The GAIA-CLL13 clinical trial evaluated the efficacy and safety of 3 venetoclax plus CD20 antibody-based regimens versus chemoimmunotherapy as first-line treatment for fit patients with CLL who do not have TP53 mutations or deletions.
The study enrolled treatment-naïve fit patients with CLL requiring therapy. “Fit” was defined as cumulative illness rating scale score ≤6 and normal creatinine clearance with ≥70 mL/min. Patients with TP53 mutations or deletions were excluded, because they have a poor response to chemoimmunotherapy, which would have biased the study in favor of the experimental arms.
Patients were randomized in a 1:1:1:1 ratio to:
- Chemoimmunotherapy for 6 cycles: fludarabine, cyclophosphamide, rituximab (FCR) for patients aged ≤65 years and bendamustine plus rituximab for patients aged >65 years
- Venetoclax (standard ramp-up from cycle 1, day 22, 400 mg daily, to cycle 2-12) and rituximab (375/500 mg/m22 day 1, cycle 1-6)
- Venetoclax plus obinutuzumab (1000 mg on days 1, 8, 15, of cycle 1, and day 1 of cycles 2-6)
- Venetoclax plus obinutuzumab and ibrutinib (420 mg daily, cycle 1-12; if MRD is detectable, continued to cycle 36).
From February 2016 to September 2019, a total of 926 patients (median age, 61 years) were randomized to chemoimmunotherapy with FCR (N = 150) or to bendamustine plus rituximab (N = 79); venetoclax plus rituximab (N = 237); venetoclax plus obinutuzumab (N = 229); or venetoclax, obinutuzumab, plus ibrutinib (N = 231). The majority of the patients had advanced Binet stage (stage B, 37.8%; stage C, 35.6%), and 56% of the patients had no IGHV mutation. In all, 14 did not receive a study treatment and were not included in the safety analysis.
The data cutoff for the first co-primary end point analysis was February 28, 2021. The median observation time was 27.9 months.

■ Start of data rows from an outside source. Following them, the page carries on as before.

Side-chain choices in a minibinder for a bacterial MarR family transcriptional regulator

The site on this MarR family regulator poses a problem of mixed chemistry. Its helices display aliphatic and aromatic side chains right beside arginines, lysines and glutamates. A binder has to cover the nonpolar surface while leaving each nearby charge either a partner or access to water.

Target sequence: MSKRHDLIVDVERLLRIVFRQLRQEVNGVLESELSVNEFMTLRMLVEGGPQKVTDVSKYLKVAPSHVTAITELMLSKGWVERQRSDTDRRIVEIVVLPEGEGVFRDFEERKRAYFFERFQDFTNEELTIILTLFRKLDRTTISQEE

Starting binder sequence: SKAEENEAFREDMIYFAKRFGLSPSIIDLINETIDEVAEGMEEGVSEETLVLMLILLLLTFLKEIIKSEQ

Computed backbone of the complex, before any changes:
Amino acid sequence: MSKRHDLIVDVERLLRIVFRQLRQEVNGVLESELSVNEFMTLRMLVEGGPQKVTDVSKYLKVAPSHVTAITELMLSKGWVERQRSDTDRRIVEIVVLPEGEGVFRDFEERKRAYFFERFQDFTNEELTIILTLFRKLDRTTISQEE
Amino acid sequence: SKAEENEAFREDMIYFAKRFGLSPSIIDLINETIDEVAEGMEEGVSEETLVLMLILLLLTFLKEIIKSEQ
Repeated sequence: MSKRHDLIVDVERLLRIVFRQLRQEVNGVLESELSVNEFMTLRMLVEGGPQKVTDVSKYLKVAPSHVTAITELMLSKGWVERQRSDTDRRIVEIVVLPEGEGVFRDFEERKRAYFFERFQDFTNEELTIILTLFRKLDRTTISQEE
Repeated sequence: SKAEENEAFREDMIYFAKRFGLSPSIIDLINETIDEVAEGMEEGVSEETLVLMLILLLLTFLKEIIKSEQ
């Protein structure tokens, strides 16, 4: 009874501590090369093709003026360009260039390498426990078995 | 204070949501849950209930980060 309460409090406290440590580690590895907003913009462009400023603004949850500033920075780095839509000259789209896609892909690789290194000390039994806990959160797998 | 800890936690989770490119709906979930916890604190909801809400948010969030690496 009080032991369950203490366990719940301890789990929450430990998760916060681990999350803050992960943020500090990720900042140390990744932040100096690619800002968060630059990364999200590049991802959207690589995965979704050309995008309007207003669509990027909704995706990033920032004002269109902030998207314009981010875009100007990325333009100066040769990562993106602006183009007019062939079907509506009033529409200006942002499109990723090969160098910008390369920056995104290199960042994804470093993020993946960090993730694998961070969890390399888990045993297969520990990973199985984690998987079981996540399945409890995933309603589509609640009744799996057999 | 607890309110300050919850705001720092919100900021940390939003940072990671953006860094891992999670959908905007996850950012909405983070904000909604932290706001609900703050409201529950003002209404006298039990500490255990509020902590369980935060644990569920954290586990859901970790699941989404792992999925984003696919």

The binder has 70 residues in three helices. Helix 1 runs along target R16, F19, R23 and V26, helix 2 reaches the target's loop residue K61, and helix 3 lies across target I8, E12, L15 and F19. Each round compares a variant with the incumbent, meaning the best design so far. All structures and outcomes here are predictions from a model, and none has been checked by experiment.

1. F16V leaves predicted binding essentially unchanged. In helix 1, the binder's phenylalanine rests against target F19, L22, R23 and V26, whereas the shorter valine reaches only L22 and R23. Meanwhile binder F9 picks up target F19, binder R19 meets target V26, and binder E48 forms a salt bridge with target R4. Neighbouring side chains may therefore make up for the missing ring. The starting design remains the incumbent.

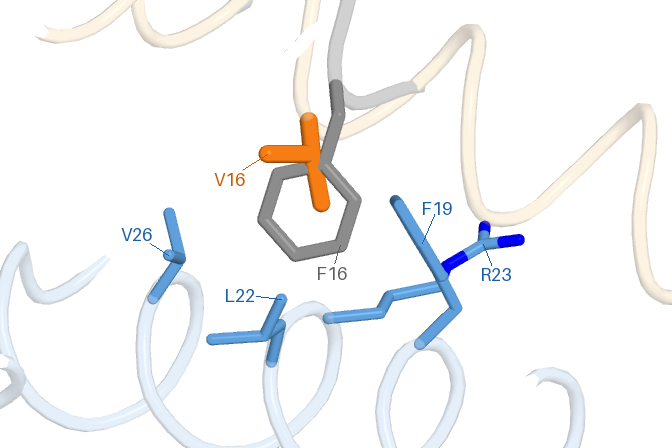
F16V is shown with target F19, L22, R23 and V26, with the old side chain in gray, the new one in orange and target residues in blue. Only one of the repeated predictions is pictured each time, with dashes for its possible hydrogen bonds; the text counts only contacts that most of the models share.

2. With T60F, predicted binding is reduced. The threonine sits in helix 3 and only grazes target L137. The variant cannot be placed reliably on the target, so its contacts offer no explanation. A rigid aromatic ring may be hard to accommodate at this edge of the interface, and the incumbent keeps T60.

The study’s co-primary end point of undetectable MRD in peripheral blood at month 15 was met: the rate of undetectable MRD in the intent-to-treat population was significantly higher with venetoclax plus obinutuzumab (86.5%) than with chemoimmunotherapy (52.0%; P <.0001). The triplet of venetoclax, obinutuzumab, plus ibrutinib also showed a superior undetectable MRD rate of 92.2% compared with chemoimmunotherapy (P <.0001), whereas the rate for venetoclax plus rituximab was 57%.
Corresponding bone marrow undetectable MRD rates in the intent-to-treat analysis were 37.1%, 43.0%, 72.5%, and 77.9%, respectively. The overall response rates and complete response rates for the 4 regimens at month 15 mirrored the pattern for undetectable MRD rates.
The most common grade 3 to 5 treatment-emergent adverse events were neutropenia (50.5% for all patients), thrombocytopenia (12.2%), tumor lysis syndrome (7.5%), infusion-related reaction (7.2%), febrile neutropenia (6.5%), and pneumonia (5.3%). Atrial fibrillation and bleeding events occurred more frequently in patients who recieved the triplet regimen, whereas infusion-related reactions were most common in the combination of venetoclax plus obinutuzumab.
Reference
- Eichhorst B, Niemann C, Kater AP, et al. A randomized phase III study of venetoclax-based time-limited combination treatments (RVe, GVe, GIVe) vs standard chemoimmunotherapy (CIT: FCR/BR) in frontline chronic lymphocytic leukemia (CLL) of fit patients: first co-primary endpoint analysis of the international intergroup GAIA (CLL13) trial. Blood. 2021;138(suppl 1):Abstract 71.